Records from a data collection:
[Start of section]

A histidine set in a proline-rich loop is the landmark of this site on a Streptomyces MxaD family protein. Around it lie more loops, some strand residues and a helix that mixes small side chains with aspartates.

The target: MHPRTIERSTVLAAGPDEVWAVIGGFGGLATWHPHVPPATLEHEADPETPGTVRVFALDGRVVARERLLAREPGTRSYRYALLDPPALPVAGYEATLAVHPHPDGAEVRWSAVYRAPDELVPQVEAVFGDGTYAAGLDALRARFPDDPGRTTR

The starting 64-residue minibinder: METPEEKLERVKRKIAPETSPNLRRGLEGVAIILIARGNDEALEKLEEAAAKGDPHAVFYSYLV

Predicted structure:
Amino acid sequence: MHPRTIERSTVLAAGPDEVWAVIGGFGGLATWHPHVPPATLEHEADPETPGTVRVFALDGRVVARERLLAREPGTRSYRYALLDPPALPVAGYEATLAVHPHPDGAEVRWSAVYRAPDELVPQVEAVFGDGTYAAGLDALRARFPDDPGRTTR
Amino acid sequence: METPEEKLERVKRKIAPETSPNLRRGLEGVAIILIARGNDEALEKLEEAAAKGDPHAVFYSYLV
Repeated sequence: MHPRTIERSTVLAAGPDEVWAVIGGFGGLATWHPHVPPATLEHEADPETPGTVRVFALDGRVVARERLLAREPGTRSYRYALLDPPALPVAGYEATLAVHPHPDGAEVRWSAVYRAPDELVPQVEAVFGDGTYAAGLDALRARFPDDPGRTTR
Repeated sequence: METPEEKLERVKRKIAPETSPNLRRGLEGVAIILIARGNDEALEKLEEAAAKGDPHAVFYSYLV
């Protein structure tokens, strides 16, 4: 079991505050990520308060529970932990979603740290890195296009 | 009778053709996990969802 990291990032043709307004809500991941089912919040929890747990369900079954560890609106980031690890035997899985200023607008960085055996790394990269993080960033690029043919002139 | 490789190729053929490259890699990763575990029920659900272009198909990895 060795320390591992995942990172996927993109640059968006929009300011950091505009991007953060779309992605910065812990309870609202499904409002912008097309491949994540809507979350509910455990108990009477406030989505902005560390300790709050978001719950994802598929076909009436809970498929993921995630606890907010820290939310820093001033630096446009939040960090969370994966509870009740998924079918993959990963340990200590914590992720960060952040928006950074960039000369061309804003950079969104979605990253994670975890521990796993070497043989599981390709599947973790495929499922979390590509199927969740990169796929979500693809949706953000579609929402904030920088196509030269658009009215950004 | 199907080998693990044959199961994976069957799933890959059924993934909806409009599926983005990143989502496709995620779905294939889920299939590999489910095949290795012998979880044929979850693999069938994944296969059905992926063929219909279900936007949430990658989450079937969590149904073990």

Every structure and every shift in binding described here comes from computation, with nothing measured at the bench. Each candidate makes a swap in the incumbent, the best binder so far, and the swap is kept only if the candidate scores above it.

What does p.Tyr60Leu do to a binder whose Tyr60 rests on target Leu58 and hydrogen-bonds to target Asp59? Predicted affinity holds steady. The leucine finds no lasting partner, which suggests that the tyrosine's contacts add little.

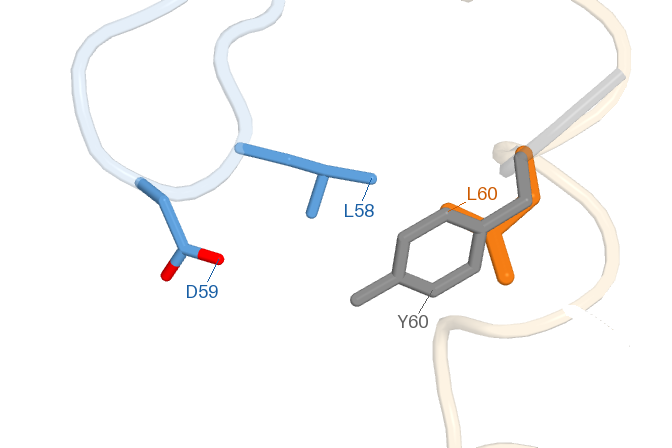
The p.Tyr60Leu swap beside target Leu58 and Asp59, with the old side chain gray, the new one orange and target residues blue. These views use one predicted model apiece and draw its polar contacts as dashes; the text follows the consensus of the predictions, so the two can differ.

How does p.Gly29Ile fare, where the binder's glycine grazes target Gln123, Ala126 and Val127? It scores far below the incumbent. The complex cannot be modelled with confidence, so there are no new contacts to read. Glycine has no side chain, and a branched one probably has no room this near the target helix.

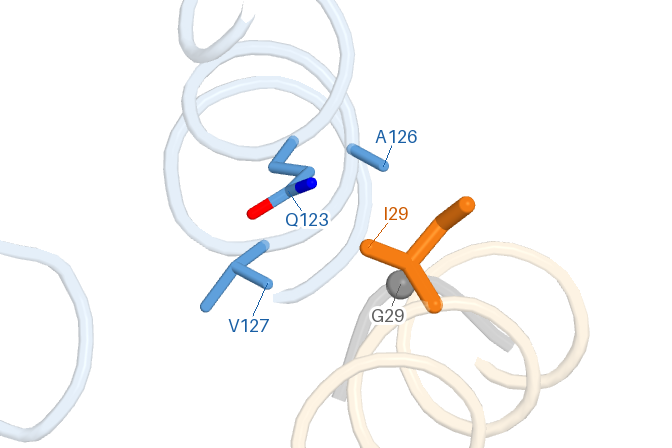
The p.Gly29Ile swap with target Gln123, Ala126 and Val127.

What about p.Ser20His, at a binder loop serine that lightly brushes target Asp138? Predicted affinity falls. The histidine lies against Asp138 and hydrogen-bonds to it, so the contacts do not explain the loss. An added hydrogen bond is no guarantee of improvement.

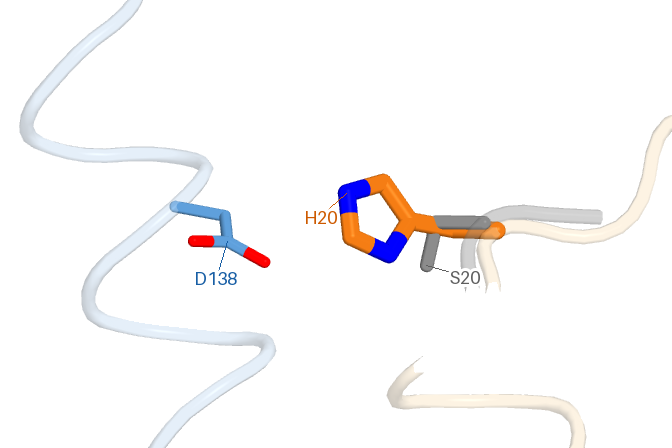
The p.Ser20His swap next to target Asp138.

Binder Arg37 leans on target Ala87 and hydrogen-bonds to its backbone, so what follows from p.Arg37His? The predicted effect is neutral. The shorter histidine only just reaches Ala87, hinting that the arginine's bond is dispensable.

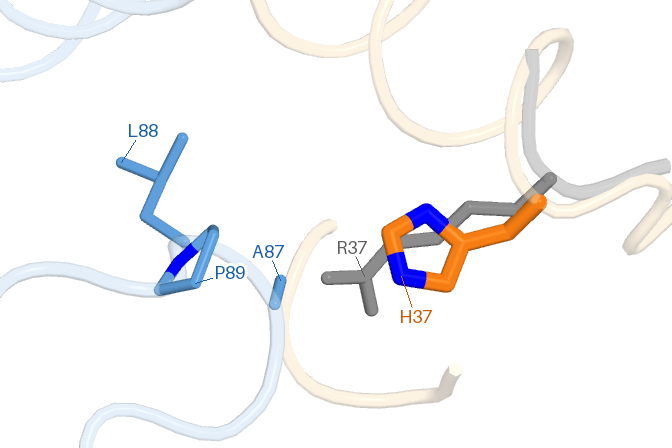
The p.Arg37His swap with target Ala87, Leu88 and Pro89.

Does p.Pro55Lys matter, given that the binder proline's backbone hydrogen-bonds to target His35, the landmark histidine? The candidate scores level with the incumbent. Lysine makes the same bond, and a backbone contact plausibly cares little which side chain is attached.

[End of section]

■ **The task**
To complete this exercise, transcribe exactly the lines above from the one that holds "Every structure and" through the one that holds "Binder Arg37 leans". Pictures stay out.

■ **Exercise answer**
Every structure and every shift in binding described here comes from computation, with nothing measured at the bench. Each candidate makes a swap in the incumbent, the best binder so far, and the swap is kept only if the candidate scores above it.

What does p.Tyr60Leu do to a binder whose Tyr60 rests on target Leu58 and hydrogen-bonds to target Asp59? Predicted affinity holds steady. The leucine finds no lasting partner, which suggests that the tyrosine's contacts add little.

The p.Tyr60Leu swap beside target Leu58 and Asp59, with the old side chain gray, the new one orange and target residues blue. These views use one predicted model apiece and draw its polar contacts as dashes; the text follows the consensus of the predictions, so the two can differ.

How does p.Gly29Ile fare, where the binder's glycine grazes target Gln123, Ala126 and Val127? It scores far below the incumbent. The complex cannot be modelled with confidence, so there are no new contacts to read. Glycine has no side chain, and a branched one probably has no room this near the target helix.

The p.Gly29Ile swap with target Gln123, Ala126 and Val127.

What about p.Ser20His, at a binder loop serine that lightly brushes target Asp138? Predicted affinity falls. The histidine lies against Asp138 and hydrogen-bonds to it, so the contacts do not explain the loss. An added hydrogen bond is no guarantee of improvement.

The p.Ser20His swap next to target Asp138.

Binder Arg37 leans on target Ala87 and hydrogen-bonds to its backbone, so what follows from p.Arg37His? The predicted effect is neutral. The shorter histidine only just reaches Ala87, hinting that the arginine's bond is dispensable.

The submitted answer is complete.